▶ [Exercise objective] Repeat the lines from the line with "The target is the DUF3558" to the line with "## Mutant 1" in the listing below, keeping both end lines and adding nothing.
-------- Input records --------
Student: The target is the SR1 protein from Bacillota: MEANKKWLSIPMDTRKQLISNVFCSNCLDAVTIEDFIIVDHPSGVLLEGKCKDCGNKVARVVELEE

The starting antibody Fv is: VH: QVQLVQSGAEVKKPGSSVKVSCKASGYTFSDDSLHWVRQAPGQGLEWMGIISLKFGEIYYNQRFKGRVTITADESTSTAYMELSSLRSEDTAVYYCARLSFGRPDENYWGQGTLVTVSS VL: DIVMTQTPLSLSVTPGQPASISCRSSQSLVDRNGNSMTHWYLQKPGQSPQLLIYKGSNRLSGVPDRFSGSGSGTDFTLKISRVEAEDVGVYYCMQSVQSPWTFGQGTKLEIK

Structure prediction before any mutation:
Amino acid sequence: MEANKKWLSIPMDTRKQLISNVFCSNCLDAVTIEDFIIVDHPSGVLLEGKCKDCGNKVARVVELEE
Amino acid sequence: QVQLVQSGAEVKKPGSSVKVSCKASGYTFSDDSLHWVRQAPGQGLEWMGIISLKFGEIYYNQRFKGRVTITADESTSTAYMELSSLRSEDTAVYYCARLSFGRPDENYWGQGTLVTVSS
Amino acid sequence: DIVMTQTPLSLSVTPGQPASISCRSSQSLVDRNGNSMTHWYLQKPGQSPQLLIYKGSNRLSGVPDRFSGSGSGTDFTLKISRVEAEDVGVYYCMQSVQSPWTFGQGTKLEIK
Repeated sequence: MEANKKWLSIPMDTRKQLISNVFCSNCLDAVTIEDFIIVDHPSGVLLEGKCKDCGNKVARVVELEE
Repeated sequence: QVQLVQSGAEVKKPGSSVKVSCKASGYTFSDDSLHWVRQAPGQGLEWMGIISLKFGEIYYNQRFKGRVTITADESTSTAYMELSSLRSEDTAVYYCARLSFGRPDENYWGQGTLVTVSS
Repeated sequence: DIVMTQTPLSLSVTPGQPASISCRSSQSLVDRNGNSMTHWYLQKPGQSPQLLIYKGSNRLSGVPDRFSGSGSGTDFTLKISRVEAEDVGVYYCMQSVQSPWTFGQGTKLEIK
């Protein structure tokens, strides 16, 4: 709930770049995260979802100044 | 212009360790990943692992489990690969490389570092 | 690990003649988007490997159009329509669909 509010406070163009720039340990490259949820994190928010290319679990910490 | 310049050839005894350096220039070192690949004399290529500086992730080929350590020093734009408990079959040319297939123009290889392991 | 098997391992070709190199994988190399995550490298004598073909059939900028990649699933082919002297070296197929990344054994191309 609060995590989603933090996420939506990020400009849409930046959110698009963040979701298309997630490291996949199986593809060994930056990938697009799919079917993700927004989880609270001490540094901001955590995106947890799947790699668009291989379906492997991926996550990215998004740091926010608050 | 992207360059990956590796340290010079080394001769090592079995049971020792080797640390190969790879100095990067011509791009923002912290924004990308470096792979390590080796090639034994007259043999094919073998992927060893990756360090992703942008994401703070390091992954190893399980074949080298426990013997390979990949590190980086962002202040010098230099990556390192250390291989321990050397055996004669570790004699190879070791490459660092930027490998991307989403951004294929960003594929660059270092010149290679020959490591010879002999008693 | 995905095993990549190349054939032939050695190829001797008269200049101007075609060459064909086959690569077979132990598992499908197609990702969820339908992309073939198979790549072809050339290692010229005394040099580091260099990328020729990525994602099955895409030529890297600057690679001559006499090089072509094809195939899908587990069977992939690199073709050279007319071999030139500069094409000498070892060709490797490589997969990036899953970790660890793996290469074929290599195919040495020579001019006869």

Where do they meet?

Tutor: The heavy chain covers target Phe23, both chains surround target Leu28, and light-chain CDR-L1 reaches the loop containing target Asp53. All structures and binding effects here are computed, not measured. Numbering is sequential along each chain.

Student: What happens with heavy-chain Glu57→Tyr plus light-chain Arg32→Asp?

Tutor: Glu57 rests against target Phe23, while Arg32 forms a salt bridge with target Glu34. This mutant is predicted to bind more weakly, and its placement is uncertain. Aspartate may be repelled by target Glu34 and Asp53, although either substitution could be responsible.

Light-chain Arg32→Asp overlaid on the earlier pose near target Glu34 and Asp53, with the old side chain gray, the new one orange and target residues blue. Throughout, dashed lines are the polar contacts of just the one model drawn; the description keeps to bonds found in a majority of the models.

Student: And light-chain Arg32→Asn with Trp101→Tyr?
--------
-------- Input records --------
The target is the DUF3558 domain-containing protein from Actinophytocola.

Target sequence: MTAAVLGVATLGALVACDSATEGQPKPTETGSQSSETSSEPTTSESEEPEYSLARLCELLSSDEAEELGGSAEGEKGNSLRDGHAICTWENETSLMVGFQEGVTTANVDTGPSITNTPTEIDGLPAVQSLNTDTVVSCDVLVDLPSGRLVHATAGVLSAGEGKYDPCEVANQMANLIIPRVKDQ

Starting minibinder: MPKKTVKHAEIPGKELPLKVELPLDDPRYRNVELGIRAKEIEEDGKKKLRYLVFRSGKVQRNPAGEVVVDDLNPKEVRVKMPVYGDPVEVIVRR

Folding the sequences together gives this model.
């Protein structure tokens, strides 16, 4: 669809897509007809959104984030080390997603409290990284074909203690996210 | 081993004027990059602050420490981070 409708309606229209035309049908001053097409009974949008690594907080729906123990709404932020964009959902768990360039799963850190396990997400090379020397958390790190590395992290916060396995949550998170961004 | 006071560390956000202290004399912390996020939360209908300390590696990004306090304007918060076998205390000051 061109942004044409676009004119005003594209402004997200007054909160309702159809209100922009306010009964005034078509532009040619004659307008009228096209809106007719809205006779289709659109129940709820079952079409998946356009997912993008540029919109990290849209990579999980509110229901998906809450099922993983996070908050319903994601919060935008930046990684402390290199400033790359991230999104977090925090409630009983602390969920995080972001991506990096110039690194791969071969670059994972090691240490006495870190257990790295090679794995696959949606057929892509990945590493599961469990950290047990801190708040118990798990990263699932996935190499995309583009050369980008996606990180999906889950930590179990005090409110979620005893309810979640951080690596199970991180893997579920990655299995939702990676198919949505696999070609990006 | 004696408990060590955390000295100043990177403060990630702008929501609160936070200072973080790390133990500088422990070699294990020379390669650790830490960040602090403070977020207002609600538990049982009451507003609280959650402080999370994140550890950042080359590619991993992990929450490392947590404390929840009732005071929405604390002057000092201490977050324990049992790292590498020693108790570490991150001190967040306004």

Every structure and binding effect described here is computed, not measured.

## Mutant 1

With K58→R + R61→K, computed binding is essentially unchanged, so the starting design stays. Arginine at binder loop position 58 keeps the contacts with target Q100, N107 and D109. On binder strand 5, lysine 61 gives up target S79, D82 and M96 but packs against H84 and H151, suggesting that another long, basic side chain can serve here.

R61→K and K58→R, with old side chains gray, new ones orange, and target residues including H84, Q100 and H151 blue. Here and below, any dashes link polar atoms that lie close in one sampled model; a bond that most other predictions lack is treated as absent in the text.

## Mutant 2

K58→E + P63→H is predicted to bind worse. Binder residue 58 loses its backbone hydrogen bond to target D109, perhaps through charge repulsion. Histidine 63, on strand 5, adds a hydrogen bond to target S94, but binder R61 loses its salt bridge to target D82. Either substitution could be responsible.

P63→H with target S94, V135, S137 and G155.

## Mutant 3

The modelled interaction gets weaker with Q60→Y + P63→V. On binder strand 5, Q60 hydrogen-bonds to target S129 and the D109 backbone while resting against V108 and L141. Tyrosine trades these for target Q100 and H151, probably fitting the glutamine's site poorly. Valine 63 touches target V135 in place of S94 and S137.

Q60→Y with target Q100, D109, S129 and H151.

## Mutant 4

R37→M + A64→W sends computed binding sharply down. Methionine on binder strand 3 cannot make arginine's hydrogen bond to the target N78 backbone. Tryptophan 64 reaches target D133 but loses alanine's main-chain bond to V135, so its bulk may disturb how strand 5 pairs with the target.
--------
-------- Input records --------
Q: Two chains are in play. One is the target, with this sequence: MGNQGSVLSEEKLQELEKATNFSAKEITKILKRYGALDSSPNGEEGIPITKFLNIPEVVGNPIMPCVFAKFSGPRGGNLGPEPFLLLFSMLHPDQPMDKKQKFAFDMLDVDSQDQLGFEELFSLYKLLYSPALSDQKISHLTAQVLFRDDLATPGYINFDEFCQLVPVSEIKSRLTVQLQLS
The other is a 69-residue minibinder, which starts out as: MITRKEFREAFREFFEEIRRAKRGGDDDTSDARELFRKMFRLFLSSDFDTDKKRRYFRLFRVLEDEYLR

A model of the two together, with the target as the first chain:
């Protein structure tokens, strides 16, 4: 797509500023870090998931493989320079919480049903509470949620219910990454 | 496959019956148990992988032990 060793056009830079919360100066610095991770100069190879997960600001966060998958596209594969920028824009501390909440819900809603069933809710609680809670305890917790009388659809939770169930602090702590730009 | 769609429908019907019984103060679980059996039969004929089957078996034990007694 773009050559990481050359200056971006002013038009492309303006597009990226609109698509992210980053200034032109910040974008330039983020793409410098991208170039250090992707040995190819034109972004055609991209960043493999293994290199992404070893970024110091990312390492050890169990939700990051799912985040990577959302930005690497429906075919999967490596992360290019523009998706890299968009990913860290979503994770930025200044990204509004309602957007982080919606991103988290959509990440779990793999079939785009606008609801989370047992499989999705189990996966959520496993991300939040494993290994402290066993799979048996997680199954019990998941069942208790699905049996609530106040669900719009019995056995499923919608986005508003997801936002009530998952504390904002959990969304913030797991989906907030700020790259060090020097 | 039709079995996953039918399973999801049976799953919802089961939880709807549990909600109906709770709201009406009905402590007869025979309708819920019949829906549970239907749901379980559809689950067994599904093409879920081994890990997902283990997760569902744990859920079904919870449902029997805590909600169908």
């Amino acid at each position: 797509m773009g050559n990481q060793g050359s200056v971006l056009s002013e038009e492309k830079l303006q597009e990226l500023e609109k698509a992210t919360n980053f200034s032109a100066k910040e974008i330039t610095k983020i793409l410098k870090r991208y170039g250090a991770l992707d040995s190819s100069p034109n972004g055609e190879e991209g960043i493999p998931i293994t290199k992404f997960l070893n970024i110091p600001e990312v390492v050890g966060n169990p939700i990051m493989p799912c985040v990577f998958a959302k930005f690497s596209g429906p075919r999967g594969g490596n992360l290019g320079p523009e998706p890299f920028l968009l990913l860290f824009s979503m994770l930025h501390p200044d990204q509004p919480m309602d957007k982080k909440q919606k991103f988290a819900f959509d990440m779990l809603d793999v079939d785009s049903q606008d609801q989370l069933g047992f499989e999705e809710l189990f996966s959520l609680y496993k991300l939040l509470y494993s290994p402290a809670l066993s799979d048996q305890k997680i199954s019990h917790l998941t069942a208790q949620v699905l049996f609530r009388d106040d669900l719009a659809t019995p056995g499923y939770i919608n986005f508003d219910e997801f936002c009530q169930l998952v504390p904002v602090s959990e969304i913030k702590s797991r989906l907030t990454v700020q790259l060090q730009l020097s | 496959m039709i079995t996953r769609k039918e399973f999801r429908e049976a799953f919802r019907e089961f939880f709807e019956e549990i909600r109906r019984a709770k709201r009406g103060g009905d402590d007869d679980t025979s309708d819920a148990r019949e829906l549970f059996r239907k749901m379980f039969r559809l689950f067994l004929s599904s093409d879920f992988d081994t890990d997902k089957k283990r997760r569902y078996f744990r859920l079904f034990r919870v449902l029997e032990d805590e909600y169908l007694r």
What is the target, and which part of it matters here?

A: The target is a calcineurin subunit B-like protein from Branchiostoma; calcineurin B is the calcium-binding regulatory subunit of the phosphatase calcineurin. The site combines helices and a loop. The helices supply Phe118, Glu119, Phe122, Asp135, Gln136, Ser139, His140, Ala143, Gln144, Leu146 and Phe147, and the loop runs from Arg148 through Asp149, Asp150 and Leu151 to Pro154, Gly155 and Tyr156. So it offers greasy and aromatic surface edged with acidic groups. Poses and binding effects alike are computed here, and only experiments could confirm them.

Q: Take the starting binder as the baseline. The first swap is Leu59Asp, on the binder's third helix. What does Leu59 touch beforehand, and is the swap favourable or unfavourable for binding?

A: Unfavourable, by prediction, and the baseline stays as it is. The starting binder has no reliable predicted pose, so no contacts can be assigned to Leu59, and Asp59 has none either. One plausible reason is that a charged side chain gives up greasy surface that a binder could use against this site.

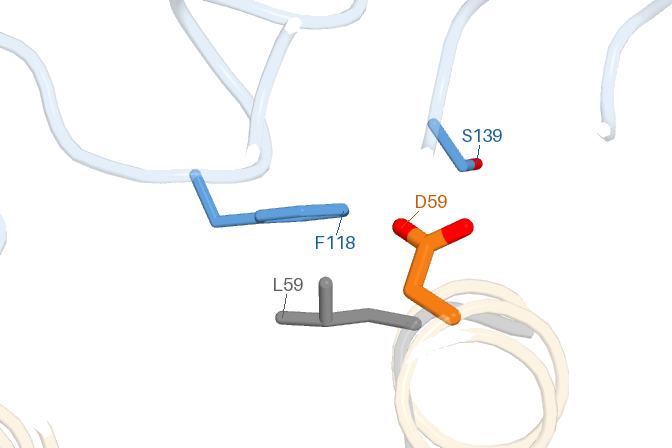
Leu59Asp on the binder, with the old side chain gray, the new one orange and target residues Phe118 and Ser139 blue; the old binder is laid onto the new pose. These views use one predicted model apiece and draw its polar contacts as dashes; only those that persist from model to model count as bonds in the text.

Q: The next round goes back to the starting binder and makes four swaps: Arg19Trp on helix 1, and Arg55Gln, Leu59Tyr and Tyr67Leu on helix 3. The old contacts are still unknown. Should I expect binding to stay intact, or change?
--------
▶ [Exercise answer]
The target is the DUF3558 domain-containing protein from Actinophytocola.

Target sequence: MTAAVLGVATLGALVACDSATEGQPKPTETGSQSSETSSEPTTSESEEPEYSLARLCELLSSDEAEELGGSAEGEKGNSLRDGHAICTWENETSLMVGFQEGVTTANVDTGPSITNTPTEIDGLPAVQSLNTDTVVSCDVLVDLPSGRLVHATAGVLSAGEGKYDPCEVANQMANLIIPRVKDQ

Starting minibinder: MPKKTVKHAEIPGKELPLKVELPLDDPRYRNVELGIRAKEIEEDGKKKLRYLVFRSGKVQRNPAGEVVVDDLNPKEVRVKMPVYGDPVEVIVRR

Folding the sequences together gives this model.
């Protein structure tokens, strides 16, 4: 669809897509007809959104984030080390997603409290990284074909203690996210 | 081993004027990059602050420490981070 409708309606229209035309049908001053097409009974949008690594907080729906123990709404932020964009959902768990360039799963850190396990997400090379020397958390790190590395992290916060396995949550998170961004 | 006071560390956000202290004399912390996020939360209908300390590696990004306090304007918060076998205390000051 061109942004044409676009004119005003594209402004997200007054909160309702159809209100922009306010009964005034078509532009040619004659307008009228096209809106007719809205006779289709659109129940709820079952079409998946356009997912993008540029919109990290849209990579999980509110229901998906809450099922993983996070908050319903994601919060935008930046990684402390290199400033790359991230999104977090925090409630009983602390969920995080972001991506990096110039690194791969071969670059994972090691240490006495870190257990790295090679794995696959949606057929892509990945590493599961469990950290047990801190708040118990798990990263699932996935190499995309583009050369980008996606990180999906889950930590179990005090409110979620005893309810979640951080690596199970991180893997579920990655299995939702990676198919949505696999070609990006 | 004696408990060590955390000295100043990177403060990630702008929501609160936070200072973080790390133990500088422990070699294990020379390669650790830490960040602090403070977020207002609600538990049982009451507003609280959650402080999370994140550890950042080359590619991993992990929450490392947590404390929840009732005071929405604390002057000092201490977050324990049992790292590498020693108790570490991150001190967040306004």

Every structure and binding effect described here is computed, not measured.

## Mutant 1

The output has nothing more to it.